There is nothing irrational per se in imputing an uncompromising, saintly mentality to people engaged in devising distributive institutions; saints can be as rational or as irrational as sinners. The problem is rather that, unlike salvation which has profound meaning and content for the believer, the life-plan is emptied of
content if it must be abstracted from command over primary goods (i.e. if the latter are to be stopped from serving as ends); can it still be sustained that it is the goal of the rational man to fulfil it, though it looks an unexplained eccentricity to want to do so? Besides this, it is hardly worth mentioning that interpreting the life-plan as an ultimate end, and an all-or-nothing affair at that, is forbidden by Rawls's own view that it is a mosaic of sub-plans which are fulfilled separately and perhaps also successively (see chapter VII), i.e. not an indivisible goal in which you either succeed or fail.

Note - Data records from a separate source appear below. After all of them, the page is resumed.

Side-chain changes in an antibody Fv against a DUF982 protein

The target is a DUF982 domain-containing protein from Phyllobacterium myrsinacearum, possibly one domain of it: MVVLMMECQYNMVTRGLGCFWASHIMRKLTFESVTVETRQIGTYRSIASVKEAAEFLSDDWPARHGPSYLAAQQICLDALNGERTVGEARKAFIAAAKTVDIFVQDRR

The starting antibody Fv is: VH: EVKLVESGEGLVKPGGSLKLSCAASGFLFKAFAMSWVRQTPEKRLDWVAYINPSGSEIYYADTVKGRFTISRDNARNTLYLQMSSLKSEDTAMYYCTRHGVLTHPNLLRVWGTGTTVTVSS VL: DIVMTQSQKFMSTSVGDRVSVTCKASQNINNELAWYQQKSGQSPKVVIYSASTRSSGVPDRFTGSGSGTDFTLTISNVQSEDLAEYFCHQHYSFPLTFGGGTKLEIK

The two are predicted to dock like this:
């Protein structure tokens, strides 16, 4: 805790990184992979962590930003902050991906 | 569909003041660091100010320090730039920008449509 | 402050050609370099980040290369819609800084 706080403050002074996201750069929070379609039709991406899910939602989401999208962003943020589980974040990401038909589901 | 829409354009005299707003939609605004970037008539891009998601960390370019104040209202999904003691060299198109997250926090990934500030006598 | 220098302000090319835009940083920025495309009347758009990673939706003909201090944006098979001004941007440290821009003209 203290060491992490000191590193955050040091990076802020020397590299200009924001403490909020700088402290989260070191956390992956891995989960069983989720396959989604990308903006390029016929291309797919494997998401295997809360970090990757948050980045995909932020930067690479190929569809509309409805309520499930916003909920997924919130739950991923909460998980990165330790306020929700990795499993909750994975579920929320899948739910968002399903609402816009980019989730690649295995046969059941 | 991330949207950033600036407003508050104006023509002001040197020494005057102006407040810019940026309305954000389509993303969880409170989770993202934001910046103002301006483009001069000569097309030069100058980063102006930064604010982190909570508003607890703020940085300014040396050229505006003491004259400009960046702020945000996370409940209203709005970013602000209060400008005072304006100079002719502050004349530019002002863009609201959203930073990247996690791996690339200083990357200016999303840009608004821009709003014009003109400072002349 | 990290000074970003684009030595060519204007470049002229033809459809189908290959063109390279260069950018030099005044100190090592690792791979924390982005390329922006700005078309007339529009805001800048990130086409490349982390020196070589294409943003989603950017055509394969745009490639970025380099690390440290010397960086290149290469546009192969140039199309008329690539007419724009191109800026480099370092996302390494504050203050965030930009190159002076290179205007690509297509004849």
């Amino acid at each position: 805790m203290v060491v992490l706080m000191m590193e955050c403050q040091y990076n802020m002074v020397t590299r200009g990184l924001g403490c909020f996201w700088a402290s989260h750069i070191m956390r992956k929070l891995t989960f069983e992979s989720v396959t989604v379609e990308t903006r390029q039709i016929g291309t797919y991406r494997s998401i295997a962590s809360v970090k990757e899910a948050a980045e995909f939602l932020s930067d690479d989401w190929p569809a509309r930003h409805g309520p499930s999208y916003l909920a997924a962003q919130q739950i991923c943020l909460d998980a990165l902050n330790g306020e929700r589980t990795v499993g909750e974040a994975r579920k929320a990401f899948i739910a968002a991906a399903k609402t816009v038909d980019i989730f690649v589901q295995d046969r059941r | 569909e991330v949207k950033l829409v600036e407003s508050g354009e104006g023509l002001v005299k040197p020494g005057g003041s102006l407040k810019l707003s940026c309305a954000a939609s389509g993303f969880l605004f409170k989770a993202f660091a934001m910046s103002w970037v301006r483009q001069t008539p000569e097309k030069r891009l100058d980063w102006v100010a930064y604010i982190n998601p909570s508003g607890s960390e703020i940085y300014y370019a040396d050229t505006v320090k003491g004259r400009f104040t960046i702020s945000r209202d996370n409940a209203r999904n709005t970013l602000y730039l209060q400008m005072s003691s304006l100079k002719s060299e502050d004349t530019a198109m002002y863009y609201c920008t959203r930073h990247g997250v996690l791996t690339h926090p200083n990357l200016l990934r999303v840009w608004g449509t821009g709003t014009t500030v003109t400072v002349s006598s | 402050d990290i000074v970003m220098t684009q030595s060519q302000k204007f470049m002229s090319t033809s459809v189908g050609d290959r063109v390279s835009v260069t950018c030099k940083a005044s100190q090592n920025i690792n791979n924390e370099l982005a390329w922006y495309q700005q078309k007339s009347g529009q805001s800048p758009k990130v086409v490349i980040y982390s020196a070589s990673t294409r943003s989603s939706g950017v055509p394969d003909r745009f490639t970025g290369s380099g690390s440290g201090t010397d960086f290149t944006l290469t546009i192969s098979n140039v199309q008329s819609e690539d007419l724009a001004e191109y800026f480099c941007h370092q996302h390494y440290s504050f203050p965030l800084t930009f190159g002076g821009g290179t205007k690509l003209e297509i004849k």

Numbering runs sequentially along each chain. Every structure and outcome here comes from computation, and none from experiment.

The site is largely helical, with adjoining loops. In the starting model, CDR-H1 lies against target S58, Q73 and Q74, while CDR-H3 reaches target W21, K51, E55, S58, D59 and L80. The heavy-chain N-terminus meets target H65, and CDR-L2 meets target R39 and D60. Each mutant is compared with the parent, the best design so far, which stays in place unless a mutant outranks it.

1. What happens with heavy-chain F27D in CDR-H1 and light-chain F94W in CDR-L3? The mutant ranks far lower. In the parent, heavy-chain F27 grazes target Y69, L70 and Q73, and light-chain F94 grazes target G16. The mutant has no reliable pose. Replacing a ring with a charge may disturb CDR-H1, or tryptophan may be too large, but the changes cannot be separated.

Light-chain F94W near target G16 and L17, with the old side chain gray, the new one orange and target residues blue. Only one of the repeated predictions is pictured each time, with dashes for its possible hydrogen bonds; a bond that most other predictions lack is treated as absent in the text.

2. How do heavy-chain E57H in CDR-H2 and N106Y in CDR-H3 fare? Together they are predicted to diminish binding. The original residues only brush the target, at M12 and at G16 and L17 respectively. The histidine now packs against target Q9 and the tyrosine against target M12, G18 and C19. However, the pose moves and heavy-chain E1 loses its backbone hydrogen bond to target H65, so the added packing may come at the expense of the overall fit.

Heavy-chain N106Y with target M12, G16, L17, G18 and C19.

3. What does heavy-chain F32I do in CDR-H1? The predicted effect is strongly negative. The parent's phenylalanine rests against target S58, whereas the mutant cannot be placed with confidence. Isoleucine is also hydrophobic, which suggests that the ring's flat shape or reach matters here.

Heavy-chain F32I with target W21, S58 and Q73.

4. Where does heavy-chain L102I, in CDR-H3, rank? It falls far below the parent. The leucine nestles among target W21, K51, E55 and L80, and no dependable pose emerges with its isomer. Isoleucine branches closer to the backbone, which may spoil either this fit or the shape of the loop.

3.4.8 The significance of this question resides in the role three specific psychological assumptions are called upon to play in making rational people "choose maximin." Take the last two first. We are told (1) that "the person choosing... cares very little, if anything, for what he might gain above the minimum stipend" (p. 154), and
(2) that he rejects alternative choices which involve someprobability, however minute, that he might get less than that, because "the rejected alternatives have outcomes that one can hardly accept" (p. 154). If these two assumptions were to be interpreted literally, the choosers would behave as if they had the single-point objective of climbing to a chosen mountain-top. They would go for a critical quantity (index number) X of primary goods like for a pair of nailed boots; less would be useless and more pointless.

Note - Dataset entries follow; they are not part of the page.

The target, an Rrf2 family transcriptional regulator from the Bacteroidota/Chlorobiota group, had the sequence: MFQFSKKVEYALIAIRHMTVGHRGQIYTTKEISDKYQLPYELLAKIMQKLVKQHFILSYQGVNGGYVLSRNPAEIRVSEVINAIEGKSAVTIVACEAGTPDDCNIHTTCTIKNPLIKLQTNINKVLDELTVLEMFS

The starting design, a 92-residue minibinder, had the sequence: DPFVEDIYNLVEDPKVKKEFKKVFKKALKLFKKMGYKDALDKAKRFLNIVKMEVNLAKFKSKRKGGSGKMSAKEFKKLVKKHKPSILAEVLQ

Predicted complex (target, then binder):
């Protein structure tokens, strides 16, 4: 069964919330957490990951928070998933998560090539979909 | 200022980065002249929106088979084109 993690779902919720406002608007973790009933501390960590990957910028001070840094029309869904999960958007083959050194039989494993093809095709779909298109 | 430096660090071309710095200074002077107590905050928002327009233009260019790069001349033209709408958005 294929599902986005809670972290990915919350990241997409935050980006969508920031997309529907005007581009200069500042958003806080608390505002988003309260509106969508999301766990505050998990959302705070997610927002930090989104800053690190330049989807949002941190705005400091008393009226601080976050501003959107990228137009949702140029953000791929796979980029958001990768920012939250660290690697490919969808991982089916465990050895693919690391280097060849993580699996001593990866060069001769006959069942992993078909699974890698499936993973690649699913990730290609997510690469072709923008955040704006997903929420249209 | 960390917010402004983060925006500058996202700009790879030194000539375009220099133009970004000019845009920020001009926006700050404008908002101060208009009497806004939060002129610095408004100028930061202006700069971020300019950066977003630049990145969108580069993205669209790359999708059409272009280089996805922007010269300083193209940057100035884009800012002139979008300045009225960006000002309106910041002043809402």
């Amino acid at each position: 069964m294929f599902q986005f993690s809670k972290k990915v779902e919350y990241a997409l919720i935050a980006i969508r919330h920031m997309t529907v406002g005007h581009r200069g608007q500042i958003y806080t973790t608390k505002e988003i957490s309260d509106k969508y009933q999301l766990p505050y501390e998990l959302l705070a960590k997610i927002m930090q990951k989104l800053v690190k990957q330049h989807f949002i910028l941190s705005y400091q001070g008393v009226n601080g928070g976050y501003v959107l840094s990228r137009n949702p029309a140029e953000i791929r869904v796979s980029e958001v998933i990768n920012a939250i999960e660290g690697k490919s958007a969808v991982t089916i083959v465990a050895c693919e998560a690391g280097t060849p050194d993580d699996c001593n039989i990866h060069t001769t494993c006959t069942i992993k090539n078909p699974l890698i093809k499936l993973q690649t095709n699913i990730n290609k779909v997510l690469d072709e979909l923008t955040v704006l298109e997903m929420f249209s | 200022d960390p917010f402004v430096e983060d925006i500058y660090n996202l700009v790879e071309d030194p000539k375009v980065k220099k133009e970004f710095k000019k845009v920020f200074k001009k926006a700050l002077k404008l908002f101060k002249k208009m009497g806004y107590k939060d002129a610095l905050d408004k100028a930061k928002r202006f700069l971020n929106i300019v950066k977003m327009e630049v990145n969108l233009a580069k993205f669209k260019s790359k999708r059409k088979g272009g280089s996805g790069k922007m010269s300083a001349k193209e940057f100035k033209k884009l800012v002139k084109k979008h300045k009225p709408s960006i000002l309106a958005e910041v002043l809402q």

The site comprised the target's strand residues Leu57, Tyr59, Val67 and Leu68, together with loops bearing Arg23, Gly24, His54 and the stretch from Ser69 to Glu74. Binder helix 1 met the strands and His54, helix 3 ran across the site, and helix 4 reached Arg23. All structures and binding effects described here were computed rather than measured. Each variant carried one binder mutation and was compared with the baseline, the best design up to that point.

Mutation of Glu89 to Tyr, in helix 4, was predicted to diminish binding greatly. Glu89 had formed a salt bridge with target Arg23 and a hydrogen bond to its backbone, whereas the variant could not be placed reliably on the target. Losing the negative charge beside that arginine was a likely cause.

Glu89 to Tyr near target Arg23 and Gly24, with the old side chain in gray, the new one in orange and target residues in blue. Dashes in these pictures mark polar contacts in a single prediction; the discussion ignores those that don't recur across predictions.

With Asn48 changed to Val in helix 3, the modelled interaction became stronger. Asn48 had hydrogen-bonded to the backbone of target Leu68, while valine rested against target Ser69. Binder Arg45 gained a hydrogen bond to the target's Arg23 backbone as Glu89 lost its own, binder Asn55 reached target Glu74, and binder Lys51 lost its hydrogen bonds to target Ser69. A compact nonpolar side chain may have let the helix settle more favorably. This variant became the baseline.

3.4.9 If, in addition, they knew that opting for a society with a maximin-governed distribution of primary goods (income) would in fact produce for its least-advantaged members the critical stipend X, they would choose it regardless of the relative probabilities of getting a bigger, equal or smaller stipend in other kinds of societies. If worse alternatives are simply unacceptable and better ones leave you cold, it could not possibly matter how probable they are. Your maximand is discontinuous. It is the single number X. If you can get it at all, you take it. Talking of a "maximin" strategy and of "choice in the face of uncertainty" is the very paradigm of the red herring.
(What happens if a maximin-principled society turns out not to be rich enough to assure for everybody a high enough minimum stipend, such as X, sufficient to let them fulfil their life-plans? Rawls is satisfied that since such a society is both reasonably just and reasonably efficient, it can safely guarantee X for everybody [pp. 156 and 169]; the certitude of X, then, is a preferred alternative to facing incertitude.
This, of course, is as it may be. A society may be efficient, yet quite poor-the successive Prussias of Frederick William I and of Erich Honecker would probably both fit this bill-and people in the original position have no clue whether the efficient and just society they are about to devise might not be quite poor, too. James Fishkin takes the view that if a society can guarantee everybody's satisfactory minimum, it is a society of abundance "beyond justice."*39 On the other hand, if the stipend guaranteed by enacting maximin fell short of the critical X, people could not both regard the meagre guaranteed stipend as one they "can hardly accept" yet rationally choose it in preference to non-guaranteed, uncertain but more acceptable alternatives.)